↓↓↓

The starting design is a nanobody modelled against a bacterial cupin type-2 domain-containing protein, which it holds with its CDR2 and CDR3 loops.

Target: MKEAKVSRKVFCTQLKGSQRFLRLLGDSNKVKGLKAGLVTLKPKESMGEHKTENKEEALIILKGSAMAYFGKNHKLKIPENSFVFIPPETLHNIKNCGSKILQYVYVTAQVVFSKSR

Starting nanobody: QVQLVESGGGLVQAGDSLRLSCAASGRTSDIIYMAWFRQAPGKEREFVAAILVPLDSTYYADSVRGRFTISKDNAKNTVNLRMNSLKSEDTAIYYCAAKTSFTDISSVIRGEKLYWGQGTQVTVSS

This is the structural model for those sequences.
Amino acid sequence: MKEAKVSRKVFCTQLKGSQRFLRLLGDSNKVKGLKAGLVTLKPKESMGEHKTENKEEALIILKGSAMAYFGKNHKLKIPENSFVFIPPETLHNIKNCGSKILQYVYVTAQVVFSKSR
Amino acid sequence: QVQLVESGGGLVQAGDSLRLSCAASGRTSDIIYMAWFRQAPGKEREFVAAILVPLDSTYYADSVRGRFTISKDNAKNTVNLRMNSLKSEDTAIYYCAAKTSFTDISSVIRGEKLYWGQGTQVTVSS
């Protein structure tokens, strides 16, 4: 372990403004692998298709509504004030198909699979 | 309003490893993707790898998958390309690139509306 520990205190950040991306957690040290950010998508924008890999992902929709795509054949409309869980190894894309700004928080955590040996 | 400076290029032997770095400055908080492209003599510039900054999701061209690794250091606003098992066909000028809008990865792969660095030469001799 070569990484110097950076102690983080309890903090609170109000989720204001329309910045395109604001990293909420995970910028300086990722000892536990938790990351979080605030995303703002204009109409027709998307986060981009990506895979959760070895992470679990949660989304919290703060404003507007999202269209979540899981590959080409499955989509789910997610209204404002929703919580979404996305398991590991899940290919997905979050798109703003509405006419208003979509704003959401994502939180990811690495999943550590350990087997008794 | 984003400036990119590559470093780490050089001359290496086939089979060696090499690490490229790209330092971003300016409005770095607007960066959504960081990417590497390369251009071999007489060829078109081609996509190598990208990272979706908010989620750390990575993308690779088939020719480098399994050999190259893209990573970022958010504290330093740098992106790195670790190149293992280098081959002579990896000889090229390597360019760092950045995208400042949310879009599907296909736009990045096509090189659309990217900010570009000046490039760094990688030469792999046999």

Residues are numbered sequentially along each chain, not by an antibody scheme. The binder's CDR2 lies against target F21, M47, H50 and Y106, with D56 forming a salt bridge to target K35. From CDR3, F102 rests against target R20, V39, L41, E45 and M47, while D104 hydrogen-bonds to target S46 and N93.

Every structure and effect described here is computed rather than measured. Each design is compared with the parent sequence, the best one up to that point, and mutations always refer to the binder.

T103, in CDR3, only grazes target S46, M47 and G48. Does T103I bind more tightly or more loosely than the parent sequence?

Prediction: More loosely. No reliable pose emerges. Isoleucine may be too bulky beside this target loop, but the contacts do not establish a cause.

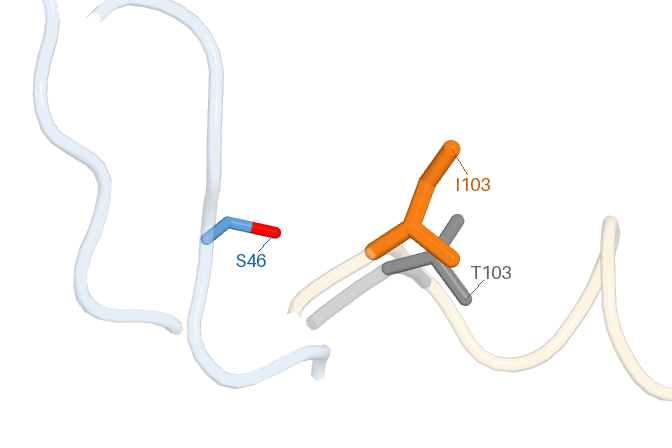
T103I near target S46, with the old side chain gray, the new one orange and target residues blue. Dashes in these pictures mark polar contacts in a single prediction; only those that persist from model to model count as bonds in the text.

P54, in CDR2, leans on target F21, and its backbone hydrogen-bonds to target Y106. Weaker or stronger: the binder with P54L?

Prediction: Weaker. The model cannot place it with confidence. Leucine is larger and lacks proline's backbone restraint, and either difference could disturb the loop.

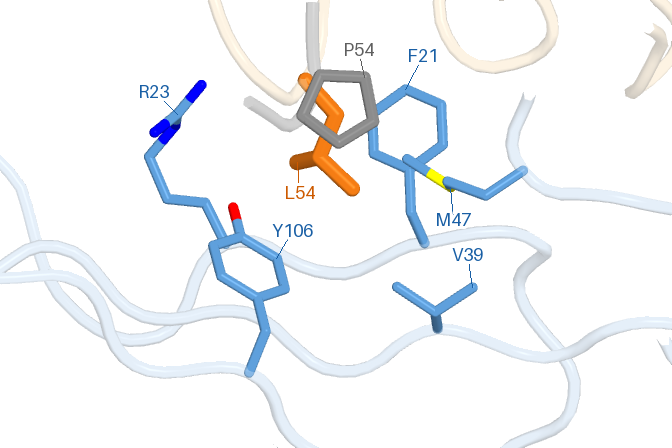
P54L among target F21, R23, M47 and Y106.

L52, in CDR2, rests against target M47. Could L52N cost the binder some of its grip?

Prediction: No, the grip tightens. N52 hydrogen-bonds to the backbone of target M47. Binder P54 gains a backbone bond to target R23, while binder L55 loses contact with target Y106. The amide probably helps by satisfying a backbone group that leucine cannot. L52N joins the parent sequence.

↑↑↑

Problem description | Print every entry verbatim and leave all pictures out.

Task result |
The starting design is a nanobody modelled against a bacterial cupin type-2 domain-containing protein, which it holds with its CDR2 and CDR3 loops.

Target: MKEAKVSRKVFCTQLKGSQRFLRLLGDSNKVKGLKAGLVTLKPKESMGEHKTENKEEALIILKGSAMAYFGKNHKLKIPENSFVFIPPETLHNIKNCGSKILQYVYVTAQVVFSKSR

Starting nanobody: QVQLVESGGGLVQAGDSLRLSCAASGRTSDIIYMAWFRQAPGKEREFVAAILVPLDSTYYADSVRGRFTISKDNAKNTVNLRMNSLKSEDTAIYYCAAKTSFTDISSVIRGEKLYWGQGTQVTVSS

This is the structural model for those sequences.
Amino acid sequence: MKEAKVSRKVFCTQLKGSQRFLRLLGDSNKVKGLKAGLVTLKPKESMGEHKTENKEEALIILKGSAMAYFGKNHKLKIPENSFVFIPPETLHNIKNCGSKILQYVYVTAQVVFSKSR
Amino acid sequence: QVQLVESGGGLVQAGDSLRLSCAASGRTSDIIYMAWFRQAPGKEREFVAAILVPLDSTYYADSVRGRFTISKDNAKNTVNLRMNSLKSEDTAIYYCAAKTSFTDISSVIRGEKLYWGQGTQVTVSS
């Protein structure tokens, strides 16, 4: 372990403004692998298709509504004030198909699979 | 309003490893993707790898998958390309690139509306 520990205190950040991306957690040290950010998508924008890999992902929709795509054949409309869980190894894309700004928080955590040996 | 400076290029032997770095400055908080492209003599510039900054999701061209690794250091606003098992066909000028809008990865792969660095030469001799 070569990484110097950076102690983080309890903090609170109000989720204001329309910045395109604001990293909420995970910028300086990722000892536990938790990351979080605030995303703002204009109409027709998307986060981009990506895979959760070895992470679990949660989304919290703060404003507007999202269209979540899981590959080409499955989509789910997610209204404002929703919580979404996305398991590991899940290919997905979050798109703003509405006419208003979509704003959401994502939180990811690495999943550590350990087997008794 | 984003400036990119590559470093780490050089001359290496086939089979060696090499690490490229790209330092971003300016409005770095607007960066959504960081990417590497390369251009071999007489060829078109081609996509190598990208990272979706908010989620750390990575993308690779088939020719480098399994050999190259893209990573970022958010504290330093740098992106790195670790190149293992280098081959002579990896000889090229390597360019760092950045995208400042949310879009599907296909736009990045096509090189659309990217900010570009000046490039760094990688030469792999046999």

Residues are numbered sequentially along each chain, not by an antibody scheme. The binder's CDR2 lies against target F21, M47, H50 and Y106, with D56 forming a salt bridge to target K35. From CDR3, F102 rests against target R20, V39, L41, E45 and M47, while D104 hydrogen-bonds to target S46 and N93.

Every structure and effect described here is computed rather than measured. Each design is compared with the parent sequence, the best one up to that point, and mutations always refer to the binder.

T103, in CDR3, only grazes target S46, M47 and G48. Does T103I bind more tightly or more loosely than the parent sequence?

Prediction: More loosely. No reliable pose emerges. Isoleucine may be too bulky beside this target loop, but the contacts do not establish a cause.

T103I near target S46, with the old side chain gray, the new one orange and target residues blue. Dashes in these pictures mark polar contacts in a single prediction; only those that persist from model to model count as bonds in the text.

P54, in CDR2, leans on target F21, and its backbone hydrogen-bonds to target Y106. Weaker or stronger: the binder with P54L?

Prediction: Weaker. The model cannot place it with confidence. Leucine is larger and lacks proline's backbone restraint, and either difference could disturb the loop.

P54L among target F21, R23, M47 and Y106.

L52, in CDR2, rests against target M47. Could L52N cost the binder some of its grip?

Prediction: No, the grip tightens. N52 hydrogen-bonds to the backbone of target M47. Binder P54 gains a backbone bond to target R23, while binder L55 loses contact with target Y106. The amide probably helps by satisfying a backbone group that leucine cannot. L52N joins the parent sequence.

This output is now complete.